A succession of blowout congressional victories, largely the work of the very voters the establishment now scorns, has produced congressional majorities that are swiftly reduced to a timid, quivering mass of jelly, frightened by every media burp, cough and sneeze. But if the past is a reliable guide, the sneers and scolds of winter will become flattery and pleas for help in October.

The enduring shame of the Republican leadership is that all this is the work of men too craven even to admit it even exists. Donald Trump’s sin is that he recognized opportunity and took it. He did not persuade millions of conservatives and independents that they had been betrayed by “leaders” who passively watch the destruction of the culture, of American institutions swamped by uncontrolled immigration, only to offer vague and sympathetic platitudes at election time. Even the platitudes are forgotten as soon as the votes are counted.
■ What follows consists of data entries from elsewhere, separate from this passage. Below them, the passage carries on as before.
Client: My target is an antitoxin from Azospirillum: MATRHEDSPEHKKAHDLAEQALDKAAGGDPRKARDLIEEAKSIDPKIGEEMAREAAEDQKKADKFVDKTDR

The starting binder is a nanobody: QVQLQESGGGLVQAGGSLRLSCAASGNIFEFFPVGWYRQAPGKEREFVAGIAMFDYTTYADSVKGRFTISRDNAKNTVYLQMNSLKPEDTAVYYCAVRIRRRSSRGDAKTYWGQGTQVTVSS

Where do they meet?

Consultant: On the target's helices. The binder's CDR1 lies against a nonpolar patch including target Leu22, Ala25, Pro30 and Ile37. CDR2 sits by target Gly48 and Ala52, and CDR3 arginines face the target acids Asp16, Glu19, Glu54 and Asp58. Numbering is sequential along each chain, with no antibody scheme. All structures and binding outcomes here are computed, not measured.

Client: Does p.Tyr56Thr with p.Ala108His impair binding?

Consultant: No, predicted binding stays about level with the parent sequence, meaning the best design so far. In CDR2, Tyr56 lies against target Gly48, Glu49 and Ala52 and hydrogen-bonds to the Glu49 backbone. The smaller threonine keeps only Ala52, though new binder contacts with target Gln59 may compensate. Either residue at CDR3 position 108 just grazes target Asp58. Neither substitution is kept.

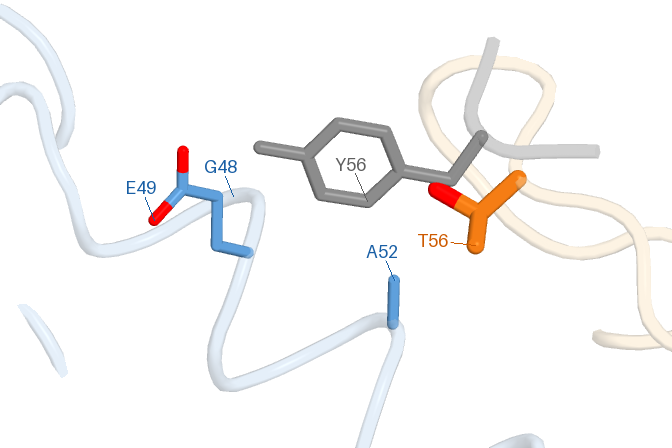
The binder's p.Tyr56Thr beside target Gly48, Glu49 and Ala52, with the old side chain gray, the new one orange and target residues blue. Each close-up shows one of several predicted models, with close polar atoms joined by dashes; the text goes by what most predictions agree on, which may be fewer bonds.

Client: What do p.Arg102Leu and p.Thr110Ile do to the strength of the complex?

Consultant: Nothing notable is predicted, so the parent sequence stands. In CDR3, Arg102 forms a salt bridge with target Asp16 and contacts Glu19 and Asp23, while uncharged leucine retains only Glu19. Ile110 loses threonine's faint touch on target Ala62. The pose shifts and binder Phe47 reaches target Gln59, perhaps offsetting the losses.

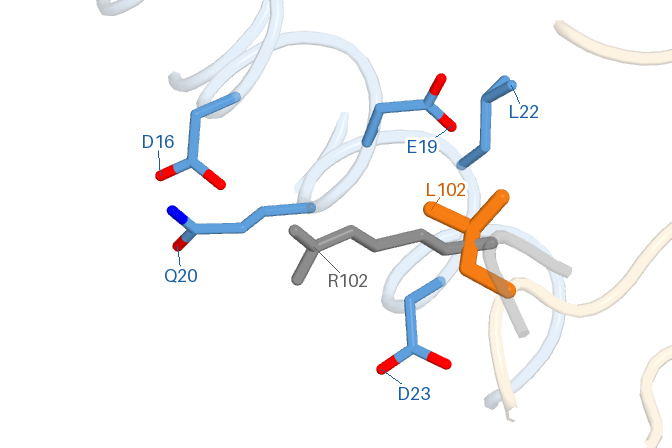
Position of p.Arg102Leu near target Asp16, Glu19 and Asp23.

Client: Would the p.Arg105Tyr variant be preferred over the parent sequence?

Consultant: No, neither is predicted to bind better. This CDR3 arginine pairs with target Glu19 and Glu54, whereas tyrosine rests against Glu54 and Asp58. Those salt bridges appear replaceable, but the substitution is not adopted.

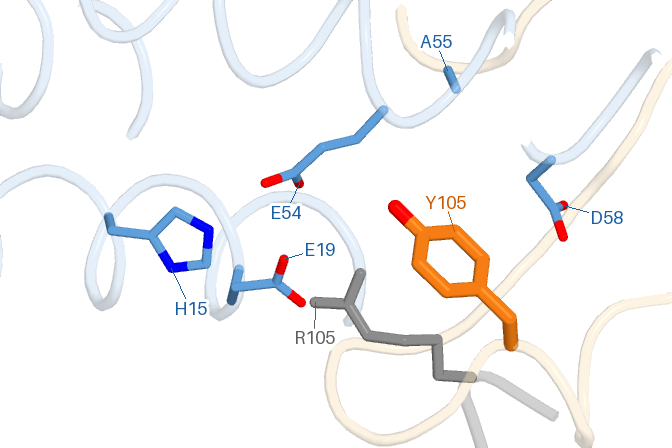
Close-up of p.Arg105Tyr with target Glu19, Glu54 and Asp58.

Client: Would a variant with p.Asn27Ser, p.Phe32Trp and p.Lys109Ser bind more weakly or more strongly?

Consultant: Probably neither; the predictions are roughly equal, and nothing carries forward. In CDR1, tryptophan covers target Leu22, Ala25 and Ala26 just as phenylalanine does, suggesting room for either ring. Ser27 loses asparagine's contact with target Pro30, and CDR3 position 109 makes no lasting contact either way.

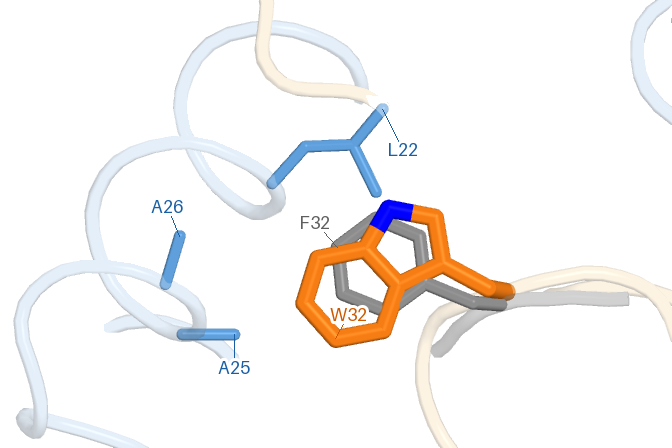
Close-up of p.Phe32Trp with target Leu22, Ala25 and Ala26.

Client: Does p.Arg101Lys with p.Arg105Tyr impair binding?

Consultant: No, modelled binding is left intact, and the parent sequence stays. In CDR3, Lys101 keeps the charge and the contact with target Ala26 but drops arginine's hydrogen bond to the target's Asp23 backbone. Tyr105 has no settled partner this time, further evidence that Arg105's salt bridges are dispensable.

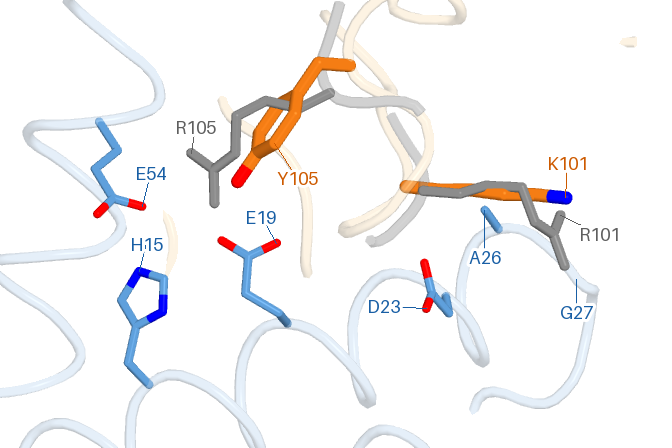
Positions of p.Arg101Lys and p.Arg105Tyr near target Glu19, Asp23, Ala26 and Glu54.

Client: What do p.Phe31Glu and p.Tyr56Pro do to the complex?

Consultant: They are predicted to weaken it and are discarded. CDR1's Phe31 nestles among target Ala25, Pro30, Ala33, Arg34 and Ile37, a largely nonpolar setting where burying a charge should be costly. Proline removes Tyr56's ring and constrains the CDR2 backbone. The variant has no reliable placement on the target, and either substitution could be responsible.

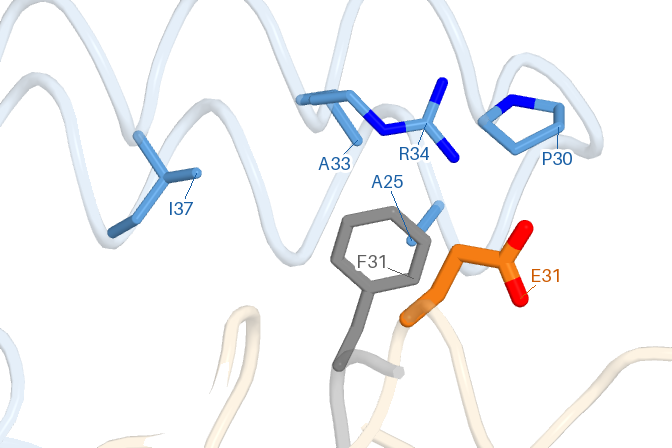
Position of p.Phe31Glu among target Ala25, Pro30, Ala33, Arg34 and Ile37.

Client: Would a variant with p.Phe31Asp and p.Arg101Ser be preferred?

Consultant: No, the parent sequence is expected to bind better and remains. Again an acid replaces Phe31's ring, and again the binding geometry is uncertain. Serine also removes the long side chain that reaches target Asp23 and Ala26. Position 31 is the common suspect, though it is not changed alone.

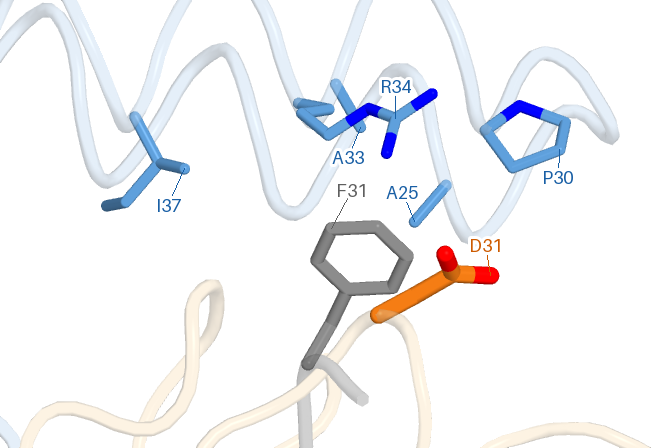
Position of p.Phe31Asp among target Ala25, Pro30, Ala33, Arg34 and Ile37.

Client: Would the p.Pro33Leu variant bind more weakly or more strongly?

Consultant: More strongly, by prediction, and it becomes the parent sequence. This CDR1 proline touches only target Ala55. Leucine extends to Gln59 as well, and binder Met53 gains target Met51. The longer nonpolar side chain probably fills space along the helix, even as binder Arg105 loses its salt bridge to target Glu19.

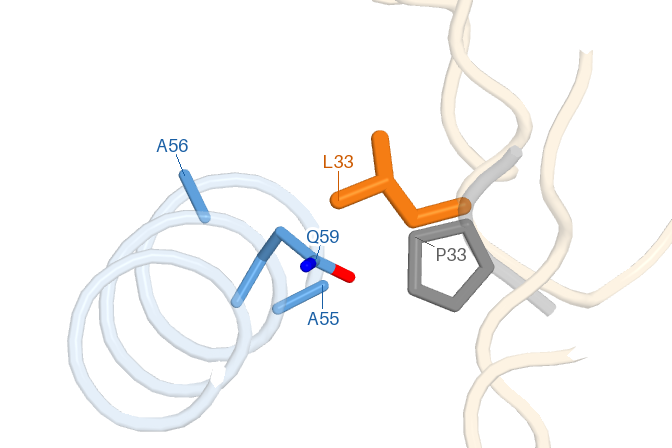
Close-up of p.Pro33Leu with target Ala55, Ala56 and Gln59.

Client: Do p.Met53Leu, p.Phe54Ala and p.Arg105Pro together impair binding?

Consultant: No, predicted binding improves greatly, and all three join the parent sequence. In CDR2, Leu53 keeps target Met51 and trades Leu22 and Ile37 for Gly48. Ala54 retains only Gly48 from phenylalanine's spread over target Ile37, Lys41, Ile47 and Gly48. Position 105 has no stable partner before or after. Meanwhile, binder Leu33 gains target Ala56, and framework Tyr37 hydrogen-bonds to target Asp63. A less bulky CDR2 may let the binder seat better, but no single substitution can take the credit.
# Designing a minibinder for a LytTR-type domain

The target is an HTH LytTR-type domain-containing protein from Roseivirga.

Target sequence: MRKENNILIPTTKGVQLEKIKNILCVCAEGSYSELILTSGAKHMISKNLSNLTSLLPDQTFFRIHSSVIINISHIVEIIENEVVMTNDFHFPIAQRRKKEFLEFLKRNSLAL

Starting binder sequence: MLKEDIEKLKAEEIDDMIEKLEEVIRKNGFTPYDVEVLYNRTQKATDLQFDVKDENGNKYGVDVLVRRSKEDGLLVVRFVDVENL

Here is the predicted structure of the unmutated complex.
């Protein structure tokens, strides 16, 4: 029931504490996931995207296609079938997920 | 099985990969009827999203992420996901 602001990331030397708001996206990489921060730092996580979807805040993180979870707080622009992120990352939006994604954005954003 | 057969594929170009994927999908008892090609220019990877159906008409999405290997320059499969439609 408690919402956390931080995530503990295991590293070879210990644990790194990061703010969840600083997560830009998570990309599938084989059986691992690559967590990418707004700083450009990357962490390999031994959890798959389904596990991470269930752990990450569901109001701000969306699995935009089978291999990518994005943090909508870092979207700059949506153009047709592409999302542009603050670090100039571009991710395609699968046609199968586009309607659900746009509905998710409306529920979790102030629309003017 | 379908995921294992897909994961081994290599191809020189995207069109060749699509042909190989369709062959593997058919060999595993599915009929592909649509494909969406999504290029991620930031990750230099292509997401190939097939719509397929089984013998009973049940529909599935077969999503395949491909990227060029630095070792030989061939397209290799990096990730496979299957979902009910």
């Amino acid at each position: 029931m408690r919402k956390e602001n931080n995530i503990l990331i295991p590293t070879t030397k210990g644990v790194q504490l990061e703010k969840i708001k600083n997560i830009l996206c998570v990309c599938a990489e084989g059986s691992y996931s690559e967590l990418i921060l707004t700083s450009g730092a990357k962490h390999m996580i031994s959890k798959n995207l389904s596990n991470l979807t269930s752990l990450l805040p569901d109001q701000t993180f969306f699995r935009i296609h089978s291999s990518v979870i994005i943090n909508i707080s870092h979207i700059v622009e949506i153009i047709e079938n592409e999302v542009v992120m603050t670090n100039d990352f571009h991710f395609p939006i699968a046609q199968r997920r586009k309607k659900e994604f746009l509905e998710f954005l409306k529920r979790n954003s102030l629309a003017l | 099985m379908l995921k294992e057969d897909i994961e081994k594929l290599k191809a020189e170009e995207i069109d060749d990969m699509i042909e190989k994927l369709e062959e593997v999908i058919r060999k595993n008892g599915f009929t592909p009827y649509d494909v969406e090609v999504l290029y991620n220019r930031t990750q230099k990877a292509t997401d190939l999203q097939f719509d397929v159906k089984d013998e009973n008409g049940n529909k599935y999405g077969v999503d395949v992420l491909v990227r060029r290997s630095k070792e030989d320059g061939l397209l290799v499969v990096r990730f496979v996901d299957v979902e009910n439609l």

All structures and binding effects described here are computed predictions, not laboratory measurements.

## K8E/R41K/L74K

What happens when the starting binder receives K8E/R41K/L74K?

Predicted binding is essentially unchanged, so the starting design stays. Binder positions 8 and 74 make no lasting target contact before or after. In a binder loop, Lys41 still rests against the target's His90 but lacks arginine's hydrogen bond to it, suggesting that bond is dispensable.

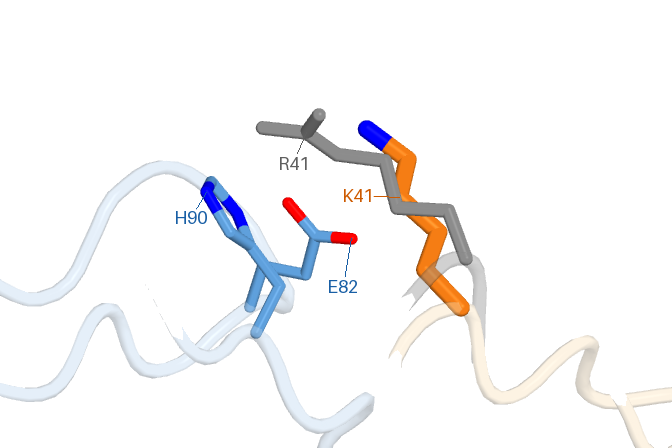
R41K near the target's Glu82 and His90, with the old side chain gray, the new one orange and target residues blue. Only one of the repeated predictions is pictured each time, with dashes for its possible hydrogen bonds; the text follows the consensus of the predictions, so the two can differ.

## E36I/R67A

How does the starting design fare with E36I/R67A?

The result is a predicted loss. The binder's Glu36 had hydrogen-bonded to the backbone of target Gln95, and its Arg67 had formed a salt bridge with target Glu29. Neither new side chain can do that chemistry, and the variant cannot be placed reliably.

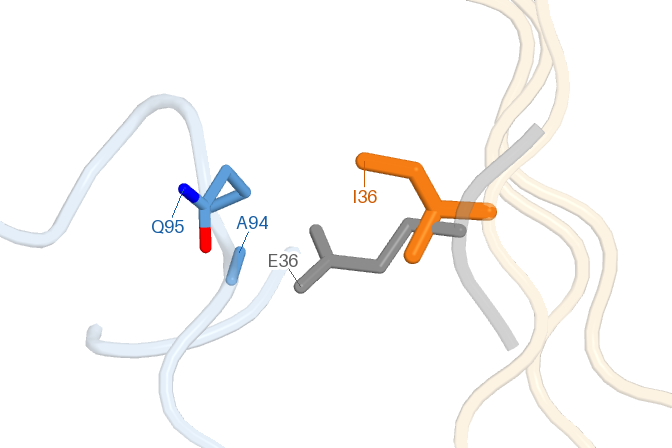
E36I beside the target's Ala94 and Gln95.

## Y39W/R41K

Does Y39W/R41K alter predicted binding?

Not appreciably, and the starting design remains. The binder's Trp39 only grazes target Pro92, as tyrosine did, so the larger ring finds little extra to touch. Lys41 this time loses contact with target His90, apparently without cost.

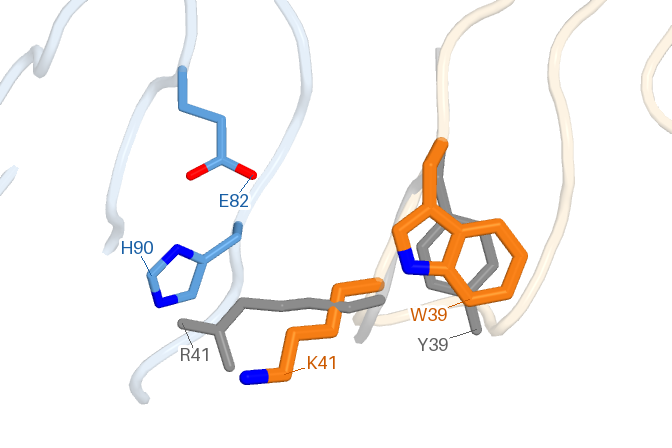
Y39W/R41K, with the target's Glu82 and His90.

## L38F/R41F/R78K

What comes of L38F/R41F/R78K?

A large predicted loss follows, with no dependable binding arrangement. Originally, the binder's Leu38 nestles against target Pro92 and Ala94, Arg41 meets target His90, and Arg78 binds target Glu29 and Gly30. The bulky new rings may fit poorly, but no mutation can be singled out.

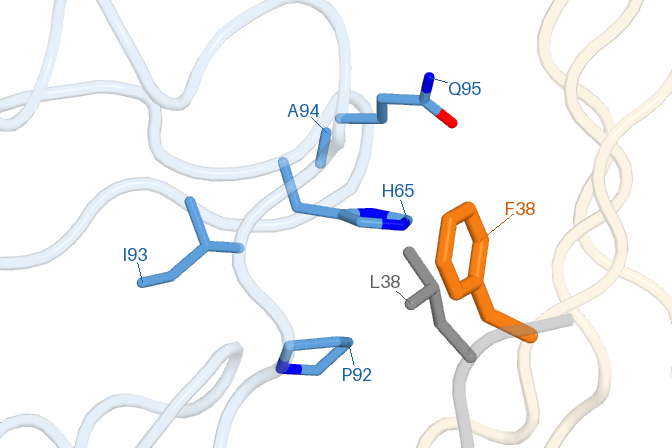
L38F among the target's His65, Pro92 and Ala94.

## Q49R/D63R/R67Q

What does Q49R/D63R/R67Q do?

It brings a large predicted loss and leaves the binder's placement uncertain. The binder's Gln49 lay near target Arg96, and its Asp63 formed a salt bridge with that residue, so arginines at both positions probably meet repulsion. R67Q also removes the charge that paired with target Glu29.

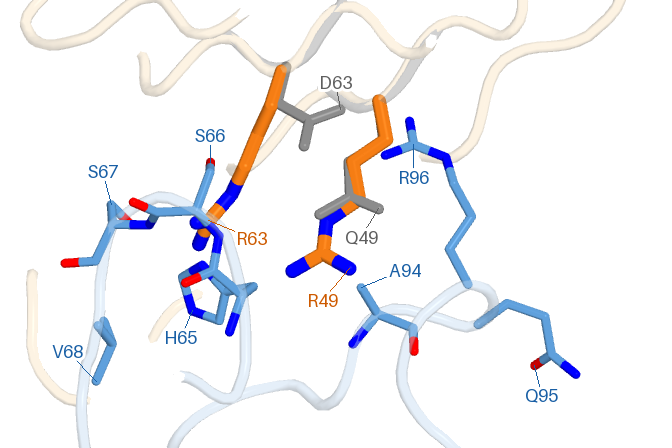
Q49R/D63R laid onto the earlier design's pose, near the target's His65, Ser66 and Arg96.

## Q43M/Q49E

The voters now flocking to the Trump banner figured that out by themselves. This dawning of angry recognition is reflected in the aborning Democratic campaign as well. Bernie Sanders, too, saw similar opportunity and took it. If Hillary Clinton can stay out of prison she may inherit the prize plum of American politics simply by being there. The people responsible for this sad state of affairs are easily recognized. They’re the ones crying loudest. But what’s emerging out there will give them something to really cry about.

Wesley Pruden is editor-in-chief emeritus of The Washington Times.